Task goal: When the line with "R30->K beside target L86 and E87." turns up below, begin repeating exactly, and carry on through the line with "R41->L beside target L109 and E110."; no pictures go into the copy.

##### Record set

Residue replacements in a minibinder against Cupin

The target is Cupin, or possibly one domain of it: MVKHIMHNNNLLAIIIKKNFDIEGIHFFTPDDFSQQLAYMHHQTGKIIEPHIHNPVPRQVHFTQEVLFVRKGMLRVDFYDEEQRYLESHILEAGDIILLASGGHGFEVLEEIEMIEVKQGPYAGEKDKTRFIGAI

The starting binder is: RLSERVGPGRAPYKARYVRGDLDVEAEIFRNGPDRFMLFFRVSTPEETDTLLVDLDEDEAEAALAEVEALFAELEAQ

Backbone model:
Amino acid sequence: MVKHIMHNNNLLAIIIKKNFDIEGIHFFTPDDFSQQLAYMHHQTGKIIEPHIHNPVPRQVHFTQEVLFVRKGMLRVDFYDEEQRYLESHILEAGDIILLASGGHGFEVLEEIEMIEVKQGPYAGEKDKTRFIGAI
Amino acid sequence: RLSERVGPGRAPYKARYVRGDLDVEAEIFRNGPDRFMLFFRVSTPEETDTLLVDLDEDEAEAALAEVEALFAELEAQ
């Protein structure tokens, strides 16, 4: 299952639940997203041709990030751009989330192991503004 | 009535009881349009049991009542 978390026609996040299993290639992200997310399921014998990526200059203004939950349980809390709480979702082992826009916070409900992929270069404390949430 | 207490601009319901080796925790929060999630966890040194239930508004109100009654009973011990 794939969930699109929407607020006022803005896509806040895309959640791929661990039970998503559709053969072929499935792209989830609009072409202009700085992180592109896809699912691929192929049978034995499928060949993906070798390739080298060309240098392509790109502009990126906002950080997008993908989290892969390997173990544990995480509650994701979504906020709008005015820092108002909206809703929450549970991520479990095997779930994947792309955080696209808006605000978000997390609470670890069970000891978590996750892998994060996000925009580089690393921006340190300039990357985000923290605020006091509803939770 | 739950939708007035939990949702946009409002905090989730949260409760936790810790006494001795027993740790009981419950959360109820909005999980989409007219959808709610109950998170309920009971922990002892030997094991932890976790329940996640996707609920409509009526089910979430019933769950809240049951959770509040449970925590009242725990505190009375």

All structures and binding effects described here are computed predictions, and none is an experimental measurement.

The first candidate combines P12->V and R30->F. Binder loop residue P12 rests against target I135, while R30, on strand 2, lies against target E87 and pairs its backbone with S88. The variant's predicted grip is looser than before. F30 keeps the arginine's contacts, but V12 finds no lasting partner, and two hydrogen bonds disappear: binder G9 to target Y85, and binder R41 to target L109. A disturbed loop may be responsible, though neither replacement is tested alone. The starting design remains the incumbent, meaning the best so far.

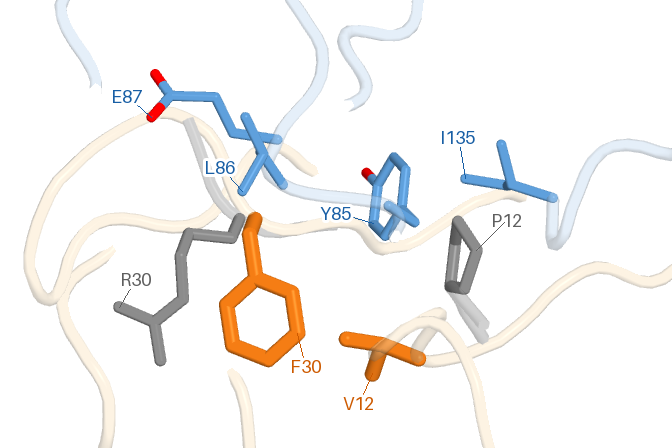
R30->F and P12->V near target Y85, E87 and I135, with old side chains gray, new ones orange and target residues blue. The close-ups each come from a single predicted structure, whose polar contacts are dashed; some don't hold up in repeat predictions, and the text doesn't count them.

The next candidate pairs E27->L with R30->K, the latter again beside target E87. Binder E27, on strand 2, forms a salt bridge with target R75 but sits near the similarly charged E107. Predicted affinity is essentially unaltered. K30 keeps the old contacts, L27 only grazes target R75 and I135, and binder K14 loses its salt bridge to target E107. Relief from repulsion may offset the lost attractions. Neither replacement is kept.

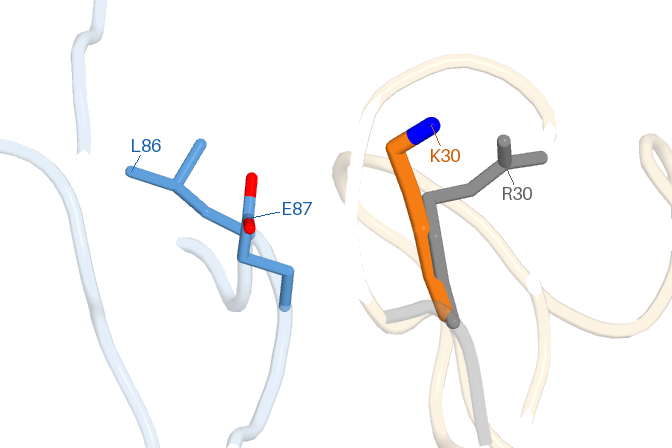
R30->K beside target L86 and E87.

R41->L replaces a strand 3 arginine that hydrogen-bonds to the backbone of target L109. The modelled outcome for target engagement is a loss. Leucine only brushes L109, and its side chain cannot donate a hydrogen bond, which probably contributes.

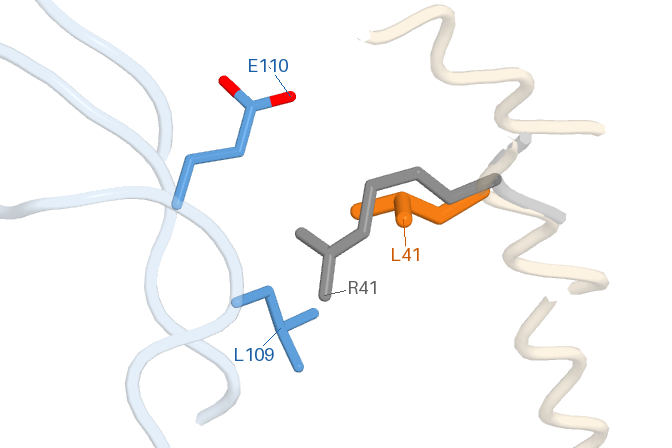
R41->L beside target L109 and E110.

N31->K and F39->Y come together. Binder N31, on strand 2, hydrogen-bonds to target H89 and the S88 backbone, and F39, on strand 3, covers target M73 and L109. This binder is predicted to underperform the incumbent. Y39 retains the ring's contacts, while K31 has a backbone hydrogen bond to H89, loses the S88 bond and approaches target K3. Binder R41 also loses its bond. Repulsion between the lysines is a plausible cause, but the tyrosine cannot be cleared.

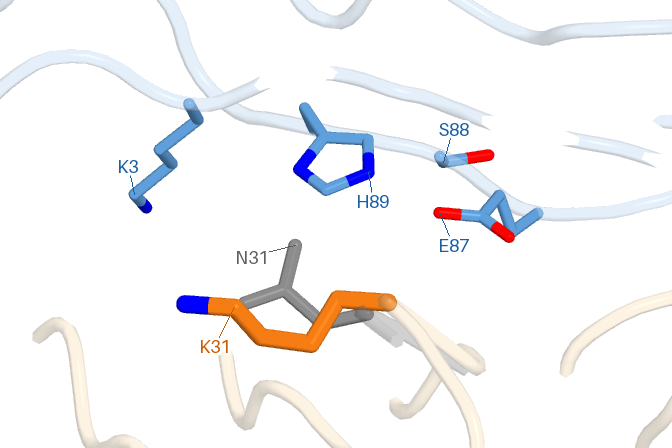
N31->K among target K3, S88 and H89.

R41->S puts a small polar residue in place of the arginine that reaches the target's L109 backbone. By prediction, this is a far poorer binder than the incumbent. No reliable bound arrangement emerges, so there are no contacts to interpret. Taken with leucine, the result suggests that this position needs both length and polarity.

##########

Response area:
R30->K beside target L86 and E87.

R41->L replaces a strand 3 arginine that hydrogen-bonds to the backbone of target L109. The modelled outcome for target engagement is a loss. Leucine only brushes L109, and its side chain cannot donate a hydrogen bond, which probably contributes.

R41->L beside target L109 and E110.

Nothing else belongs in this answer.